• [YOUR ASSIGNMENT] Beginning with the line that holds "On helix 1 of" and ending with the last line of the entries, please output each line exactly, apart from any pictures.

• [DATA PROVIDED]
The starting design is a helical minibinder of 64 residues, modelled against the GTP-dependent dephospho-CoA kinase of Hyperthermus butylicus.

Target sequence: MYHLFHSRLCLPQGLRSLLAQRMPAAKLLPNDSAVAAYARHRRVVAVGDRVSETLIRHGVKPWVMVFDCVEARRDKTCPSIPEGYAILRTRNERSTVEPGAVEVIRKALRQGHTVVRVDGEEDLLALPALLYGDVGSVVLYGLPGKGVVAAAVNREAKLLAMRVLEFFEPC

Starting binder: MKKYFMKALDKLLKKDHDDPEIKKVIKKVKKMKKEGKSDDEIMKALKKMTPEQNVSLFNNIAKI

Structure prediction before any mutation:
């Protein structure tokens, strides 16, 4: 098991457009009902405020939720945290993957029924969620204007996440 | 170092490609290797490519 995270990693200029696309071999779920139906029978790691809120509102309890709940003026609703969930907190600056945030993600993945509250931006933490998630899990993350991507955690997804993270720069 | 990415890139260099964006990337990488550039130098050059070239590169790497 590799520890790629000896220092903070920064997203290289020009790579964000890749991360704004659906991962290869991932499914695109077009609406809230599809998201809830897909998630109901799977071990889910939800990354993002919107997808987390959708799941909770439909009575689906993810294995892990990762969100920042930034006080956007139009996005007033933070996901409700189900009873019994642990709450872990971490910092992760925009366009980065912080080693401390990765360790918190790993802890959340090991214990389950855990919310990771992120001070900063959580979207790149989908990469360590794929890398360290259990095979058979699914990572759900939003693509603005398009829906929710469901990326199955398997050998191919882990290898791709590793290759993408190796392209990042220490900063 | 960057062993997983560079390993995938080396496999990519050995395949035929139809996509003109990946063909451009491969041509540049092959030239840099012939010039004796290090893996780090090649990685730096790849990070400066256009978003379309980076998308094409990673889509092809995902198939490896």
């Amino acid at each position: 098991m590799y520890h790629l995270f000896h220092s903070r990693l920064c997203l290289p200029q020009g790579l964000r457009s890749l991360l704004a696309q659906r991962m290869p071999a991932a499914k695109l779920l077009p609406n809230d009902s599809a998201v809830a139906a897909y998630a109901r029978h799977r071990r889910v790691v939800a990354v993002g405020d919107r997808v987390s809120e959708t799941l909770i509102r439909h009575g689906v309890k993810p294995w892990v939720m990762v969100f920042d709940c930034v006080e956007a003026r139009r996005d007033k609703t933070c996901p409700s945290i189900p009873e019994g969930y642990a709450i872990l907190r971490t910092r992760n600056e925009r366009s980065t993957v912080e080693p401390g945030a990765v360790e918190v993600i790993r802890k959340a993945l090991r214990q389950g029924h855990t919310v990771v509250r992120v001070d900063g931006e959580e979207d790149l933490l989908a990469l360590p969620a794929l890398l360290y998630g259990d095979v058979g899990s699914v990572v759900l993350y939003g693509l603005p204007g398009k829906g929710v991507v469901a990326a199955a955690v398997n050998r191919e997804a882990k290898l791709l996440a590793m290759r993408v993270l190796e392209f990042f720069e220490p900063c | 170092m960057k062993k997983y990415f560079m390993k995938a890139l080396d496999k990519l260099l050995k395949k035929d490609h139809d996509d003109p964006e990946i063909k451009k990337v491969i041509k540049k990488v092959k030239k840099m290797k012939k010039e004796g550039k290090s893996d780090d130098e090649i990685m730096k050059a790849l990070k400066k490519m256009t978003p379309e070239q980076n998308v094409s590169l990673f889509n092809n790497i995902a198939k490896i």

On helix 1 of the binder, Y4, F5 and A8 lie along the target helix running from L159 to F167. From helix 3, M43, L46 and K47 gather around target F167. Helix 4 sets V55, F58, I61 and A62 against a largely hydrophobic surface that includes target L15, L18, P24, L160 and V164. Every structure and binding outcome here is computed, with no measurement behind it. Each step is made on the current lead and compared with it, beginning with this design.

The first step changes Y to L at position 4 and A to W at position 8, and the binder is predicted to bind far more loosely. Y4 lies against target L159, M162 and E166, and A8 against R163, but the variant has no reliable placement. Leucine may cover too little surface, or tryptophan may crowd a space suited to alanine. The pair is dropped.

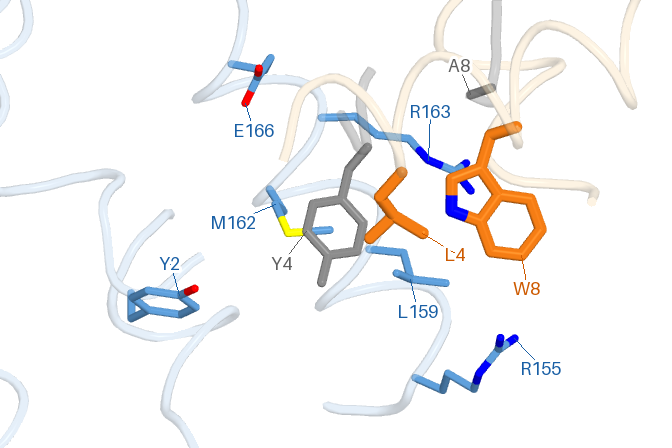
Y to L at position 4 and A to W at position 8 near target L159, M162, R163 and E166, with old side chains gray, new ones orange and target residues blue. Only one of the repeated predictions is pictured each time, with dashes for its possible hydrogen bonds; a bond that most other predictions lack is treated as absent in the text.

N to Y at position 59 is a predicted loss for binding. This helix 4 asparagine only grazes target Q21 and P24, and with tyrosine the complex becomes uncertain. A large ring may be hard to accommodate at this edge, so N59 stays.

• [OUTPUT OF THE EXERCISE]
On helix 1 of the binder, Y4, F5 and A8 lie along the target helix running from L159 to F167. From helix 3, M43, L46 and K47 gather around target F167. Helix 4 sets V55, F58, I61 and A62 against a largely hydrophobic surface that includes target L15, L18, P24, L160 and V164. Every structure and binding outcome here is computed, with no measurement behind it. Each step is made on the current lead and compared with it, beginning with this design.

The first step changes Y to L at position 4 and A to W at position 8, and the binder is predicted to bind far more loosely. Y4 lies against target L159, M162 and E166, and A8 against R163, but the variant has no reliable placement. Leucine may cover too little surface, or tryptophan may crowd a space suited to alanine. The pair is dropped.

Y to L at position 4 and A to W at position 8 near target L159, M162, R163 and E166, with old side chains gray, new ones orange and target residues blue. Only one of the repeated predictions is pictured each time, with dashes for its possible hydrogen bonds; a bond that most other predictions lack is treated as absent in the text.

N to Y at position 59 is a predicted loss for binding. This helix 4 asparagine only grazes target Q21 and P24, and with tyrosine the complex becomes uncertain. A large ring may be hard to accommodate at this edge, so N59 stays.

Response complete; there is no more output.